Na mesma linha, Konig comenta que “as bolsas continuarão tendo bastante volatilidade à medida que vão ocorrendo os desdobramentos da guerra e o acirramento político em torno deste conflito”. Para ele, “num cenário pós-guerra os efeitos podem levar a uma melhora longa e gradual dos ativos de risco”.

Por outro lado, segundo o sócio da GT Capital, “o índice Ibovespa vem sendo negociado abaixo da sua média histórica e diversas empresas, inclusive, abaixo do valor patrimonial. [Portanto,] o investidor que agir de forma seletiva e alinhar as suas expectativas com uma visão de médio a longo prazo tende a colher excelentes frutos logo ali na frente”.

Atual momento entre Rússia e Ucrânia 

O presidente da Rússia, Vladimir Putin, reconheceu nesta quinta-feira (26) que as sanções ocidentais contra seu país estavam perturbando suas cadeias de abastecimento, mas disse que não conseguiriam isolar o país do acesso à tecnologia.

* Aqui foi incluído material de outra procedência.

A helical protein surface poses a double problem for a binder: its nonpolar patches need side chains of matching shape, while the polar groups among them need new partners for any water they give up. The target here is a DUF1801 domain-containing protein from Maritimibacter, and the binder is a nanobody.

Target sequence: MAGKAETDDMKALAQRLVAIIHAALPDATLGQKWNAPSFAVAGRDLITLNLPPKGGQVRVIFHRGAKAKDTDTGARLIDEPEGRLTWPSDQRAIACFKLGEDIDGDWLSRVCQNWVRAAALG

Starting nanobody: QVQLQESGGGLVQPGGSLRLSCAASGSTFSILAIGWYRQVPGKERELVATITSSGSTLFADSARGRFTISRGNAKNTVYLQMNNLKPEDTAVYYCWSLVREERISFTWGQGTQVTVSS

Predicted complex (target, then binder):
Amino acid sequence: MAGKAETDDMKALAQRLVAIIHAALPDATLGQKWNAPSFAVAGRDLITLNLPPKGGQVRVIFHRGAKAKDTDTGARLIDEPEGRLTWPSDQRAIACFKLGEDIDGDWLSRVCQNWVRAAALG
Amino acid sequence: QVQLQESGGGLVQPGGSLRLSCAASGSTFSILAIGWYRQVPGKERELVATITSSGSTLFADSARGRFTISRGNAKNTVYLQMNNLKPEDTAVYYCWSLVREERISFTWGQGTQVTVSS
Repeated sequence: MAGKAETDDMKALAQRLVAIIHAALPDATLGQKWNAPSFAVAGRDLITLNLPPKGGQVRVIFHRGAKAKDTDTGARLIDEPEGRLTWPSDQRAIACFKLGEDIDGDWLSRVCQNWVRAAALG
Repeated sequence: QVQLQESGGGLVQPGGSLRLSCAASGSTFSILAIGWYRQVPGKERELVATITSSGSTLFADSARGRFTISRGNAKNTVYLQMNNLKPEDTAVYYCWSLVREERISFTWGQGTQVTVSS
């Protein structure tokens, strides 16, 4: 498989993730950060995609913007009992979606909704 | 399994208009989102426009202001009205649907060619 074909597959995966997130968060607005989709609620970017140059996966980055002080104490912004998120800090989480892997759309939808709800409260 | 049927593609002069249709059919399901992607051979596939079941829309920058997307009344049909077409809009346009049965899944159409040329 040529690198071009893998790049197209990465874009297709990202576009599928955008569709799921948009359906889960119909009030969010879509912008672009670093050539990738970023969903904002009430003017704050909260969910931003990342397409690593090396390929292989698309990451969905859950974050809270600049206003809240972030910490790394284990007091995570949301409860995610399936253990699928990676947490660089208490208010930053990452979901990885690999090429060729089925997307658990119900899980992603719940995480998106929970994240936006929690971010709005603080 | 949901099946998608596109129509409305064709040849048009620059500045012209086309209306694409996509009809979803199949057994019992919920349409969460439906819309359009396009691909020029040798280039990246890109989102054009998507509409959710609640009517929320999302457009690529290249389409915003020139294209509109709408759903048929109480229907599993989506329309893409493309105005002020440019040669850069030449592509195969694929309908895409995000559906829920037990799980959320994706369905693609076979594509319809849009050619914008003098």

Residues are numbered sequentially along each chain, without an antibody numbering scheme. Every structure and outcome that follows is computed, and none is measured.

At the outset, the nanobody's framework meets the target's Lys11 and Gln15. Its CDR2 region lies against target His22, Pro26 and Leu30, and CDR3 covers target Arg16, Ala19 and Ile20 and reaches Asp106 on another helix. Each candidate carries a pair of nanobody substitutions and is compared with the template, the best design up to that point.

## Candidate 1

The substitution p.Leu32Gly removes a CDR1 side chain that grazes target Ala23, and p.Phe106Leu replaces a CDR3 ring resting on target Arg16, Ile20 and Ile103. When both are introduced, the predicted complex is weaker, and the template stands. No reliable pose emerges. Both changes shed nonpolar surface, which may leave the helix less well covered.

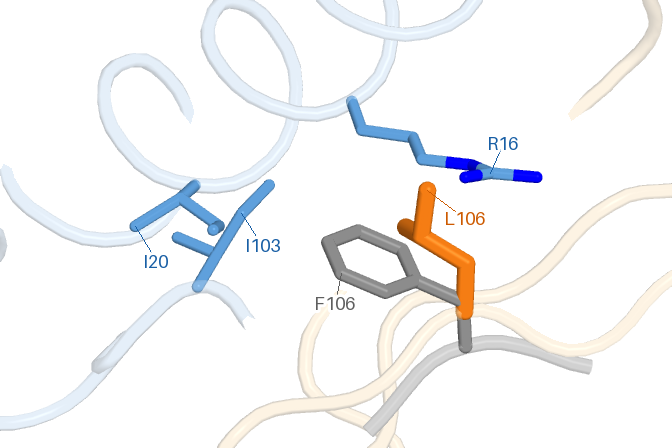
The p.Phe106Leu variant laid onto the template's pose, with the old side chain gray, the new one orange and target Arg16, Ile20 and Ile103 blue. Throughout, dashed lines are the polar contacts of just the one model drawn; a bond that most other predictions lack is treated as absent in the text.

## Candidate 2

Falando por videoconferência aos líderes dos ex-Estados soviéticos, Putin disse que a Rússia continuaria trabalhando para encontrar substitutos para as importações estrangeiras não mais disponíveis para o país, mesmo que isto não fosse uma “panaceia para todos os males”.

Aparentemente referindo-se aos Estados Unidos, ele disse que nenhum “policial mundial” conseguiria usar sanções para enfraquecer países como a Rússia, a China e muitos outros que estavam perseguindo o que ele chamou de uma política independente. Os ataques da Rússia à Ucrânia permanecem e não há previsão de acordo entre os países. 

*Com informações da Reuters sobre atual momento da guerra.